2012.10.07 - À l'assaut de la Bocaina

La Bocaina, c'est une barre montagneuse située à 30km Sud-Ouest de Resende. Cette zone montagneuse culmine à plus de 2000m d'altitude et abrite un parc Naturel (Parque Nacional da Serra da Bocaina) réputé pour ses randonnées et ses cascades. Vu depuis Resende, la Serra da Bocaina est aussi la porte d'accès à la mer : en passant de l'autre côté de la montagne, la route descend vers la côte et débouche en face d'Ilha Grande, sur la route BR101 (Rota do Sol) qui longe les plages de Rio à Santos.

L'idée, ce matin, ce n'est pas d'aller jusqu'à la mer à vélo, mais d'escalader à vélo la chaine de montagne de la Bocaina pour entrer dans le parc naturel et trouver une cascade, dont on a entendu dire qu'elle valait le détour.
Le détour, pour nous, ce sera un aller-retour d'environ 120km, avec une grosse ascension au milieu. Un coup de folie? Pas vraiment : le guide de cette sortie, c'est Mitxel (dit "Le Basque"), qui a déjà fait 3 repérages de la piste. Mais il n'a jamais atteint le haut de la montagne et il lui manque donc les 20 derniers kilomètres de la rando.
Ce dimanche matin, Jon et moi venons en renfort pour découvrir les trésors de la Serra da Bocaina.

Carte de la zone
Centre-haut : Resende
Centre : Serra da Bocaina (la chaine de montagne descend jusqu'à la mer)
À droite : Rio de Janeiro
Ouest de Resende : Parque Nacional d'Itatiaia (terrain de jeu déjà présenté ICI, ICI et )

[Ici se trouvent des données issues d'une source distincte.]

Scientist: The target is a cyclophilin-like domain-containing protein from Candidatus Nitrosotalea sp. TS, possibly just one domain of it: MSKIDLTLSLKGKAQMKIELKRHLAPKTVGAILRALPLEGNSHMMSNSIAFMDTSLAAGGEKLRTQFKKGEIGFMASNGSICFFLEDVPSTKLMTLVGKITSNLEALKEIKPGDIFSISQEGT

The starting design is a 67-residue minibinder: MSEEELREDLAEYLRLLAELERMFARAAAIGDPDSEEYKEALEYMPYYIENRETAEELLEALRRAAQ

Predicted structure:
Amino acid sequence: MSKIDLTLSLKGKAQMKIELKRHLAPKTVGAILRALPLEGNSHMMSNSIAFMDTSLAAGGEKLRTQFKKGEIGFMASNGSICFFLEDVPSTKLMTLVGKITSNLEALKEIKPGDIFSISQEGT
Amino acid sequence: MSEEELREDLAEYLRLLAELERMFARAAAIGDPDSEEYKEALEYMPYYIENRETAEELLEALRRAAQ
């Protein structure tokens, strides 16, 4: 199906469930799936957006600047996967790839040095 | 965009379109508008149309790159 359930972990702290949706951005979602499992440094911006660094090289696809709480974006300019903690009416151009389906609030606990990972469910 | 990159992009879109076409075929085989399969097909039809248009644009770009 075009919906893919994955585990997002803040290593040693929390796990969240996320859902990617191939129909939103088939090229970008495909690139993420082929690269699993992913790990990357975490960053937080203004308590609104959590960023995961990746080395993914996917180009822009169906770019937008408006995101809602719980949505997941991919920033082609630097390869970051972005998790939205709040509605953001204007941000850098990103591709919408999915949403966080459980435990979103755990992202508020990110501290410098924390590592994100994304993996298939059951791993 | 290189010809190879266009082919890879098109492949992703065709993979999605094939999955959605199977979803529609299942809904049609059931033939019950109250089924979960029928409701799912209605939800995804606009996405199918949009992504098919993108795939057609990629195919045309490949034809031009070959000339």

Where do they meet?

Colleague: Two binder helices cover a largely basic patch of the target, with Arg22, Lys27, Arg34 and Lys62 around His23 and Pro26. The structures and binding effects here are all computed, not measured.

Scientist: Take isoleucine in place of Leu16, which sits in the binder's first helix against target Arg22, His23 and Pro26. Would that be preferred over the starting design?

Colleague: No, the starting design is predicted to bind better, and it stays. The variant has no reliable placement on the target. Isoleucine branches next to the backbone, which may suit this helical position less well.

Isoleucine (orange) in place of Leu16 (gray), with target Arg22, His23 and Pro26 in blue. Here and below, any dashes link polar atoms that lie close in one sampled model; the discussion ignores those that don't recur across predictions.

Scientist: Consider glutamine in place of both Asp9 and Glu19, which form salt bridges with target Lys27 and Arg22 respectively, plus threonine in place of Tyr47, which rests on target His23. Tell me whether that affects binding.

Les 25 premiers kilomètres de la rando sont archi-connus : j'ai du les emprunter une bonne dizaine de fois sur d'autres parcours. Dans la relative fraîcheur matinale (il doit faire 25°C à 8h30), nous profitons tous les trois du calme de la vallée pour échauffer doucement notre coup de pédale.

Départ sous le soleil
Le chemin est connu : ça roule tout seul!

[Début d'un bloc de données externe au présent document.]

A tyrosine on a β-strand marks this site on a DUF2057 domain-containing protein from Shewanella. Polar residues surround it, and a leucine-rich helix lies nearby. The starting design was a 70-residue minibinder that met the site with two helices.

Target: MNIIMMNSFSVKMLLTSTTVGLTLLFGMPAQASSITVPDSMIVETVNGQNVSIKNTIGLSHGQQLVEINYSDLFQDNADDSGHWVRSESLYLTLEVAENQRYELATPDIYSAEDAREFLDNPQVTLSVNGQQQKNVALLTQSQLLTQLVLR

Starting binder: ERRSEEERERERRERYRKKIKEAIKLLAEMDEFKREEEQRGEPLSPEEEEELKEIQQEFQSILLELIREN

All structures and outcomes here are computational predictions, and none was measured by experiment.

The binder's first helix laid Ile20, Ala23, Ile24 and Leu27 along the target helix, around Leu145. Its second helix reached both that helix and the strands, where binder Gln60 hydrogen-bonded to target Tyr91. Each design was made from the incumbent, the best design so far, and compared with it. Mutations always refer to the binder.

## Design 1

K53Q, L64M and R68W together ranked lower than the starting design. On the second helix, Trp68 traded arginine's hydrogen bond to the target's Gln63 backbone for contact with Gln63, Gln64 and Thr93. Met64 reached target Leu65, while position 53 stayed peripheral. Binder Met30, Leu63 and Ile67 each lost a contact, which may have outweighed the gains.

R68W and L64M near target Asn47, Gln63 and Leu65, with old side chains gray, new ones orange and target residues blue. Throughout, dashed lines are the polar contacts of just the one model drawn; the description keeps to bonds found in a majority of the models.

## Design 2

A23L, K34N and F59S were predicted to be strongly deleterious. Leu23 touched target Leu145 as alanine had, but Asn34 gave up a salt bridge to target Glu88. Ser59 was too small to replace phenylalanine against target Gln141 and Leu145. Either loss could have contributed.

Aujourd'hui, il ne s'agit pas de boucler un circuit de 27km en moins d'1h00, ou de terminer 50km en moins de 2h00 : il faut atteindre un objectif...et revenir!
Si cascade est à 60km de Resende, comme l'indique le GPS de Mitxel, il faut prévoir assez de forces pour rentrer à la maison, après un trajet de 120km! La priorité est donc d'économiser l'énergie, d'éviter tout ce qui fatigue : les chocs, les freinages d'urgence, les accélérations inutiles, les efforts violents dans les côtes...il faut penser au retour et pas seulement à l'objectif : pas facile de trouver son rythme!

En mode "ahorro de energia" (Économie d'énergie)
Comme le dit notre ami Basque : il faut se mettre en mode "Eco" pour espérer arriver en haut de la Bocaina (et revenir!).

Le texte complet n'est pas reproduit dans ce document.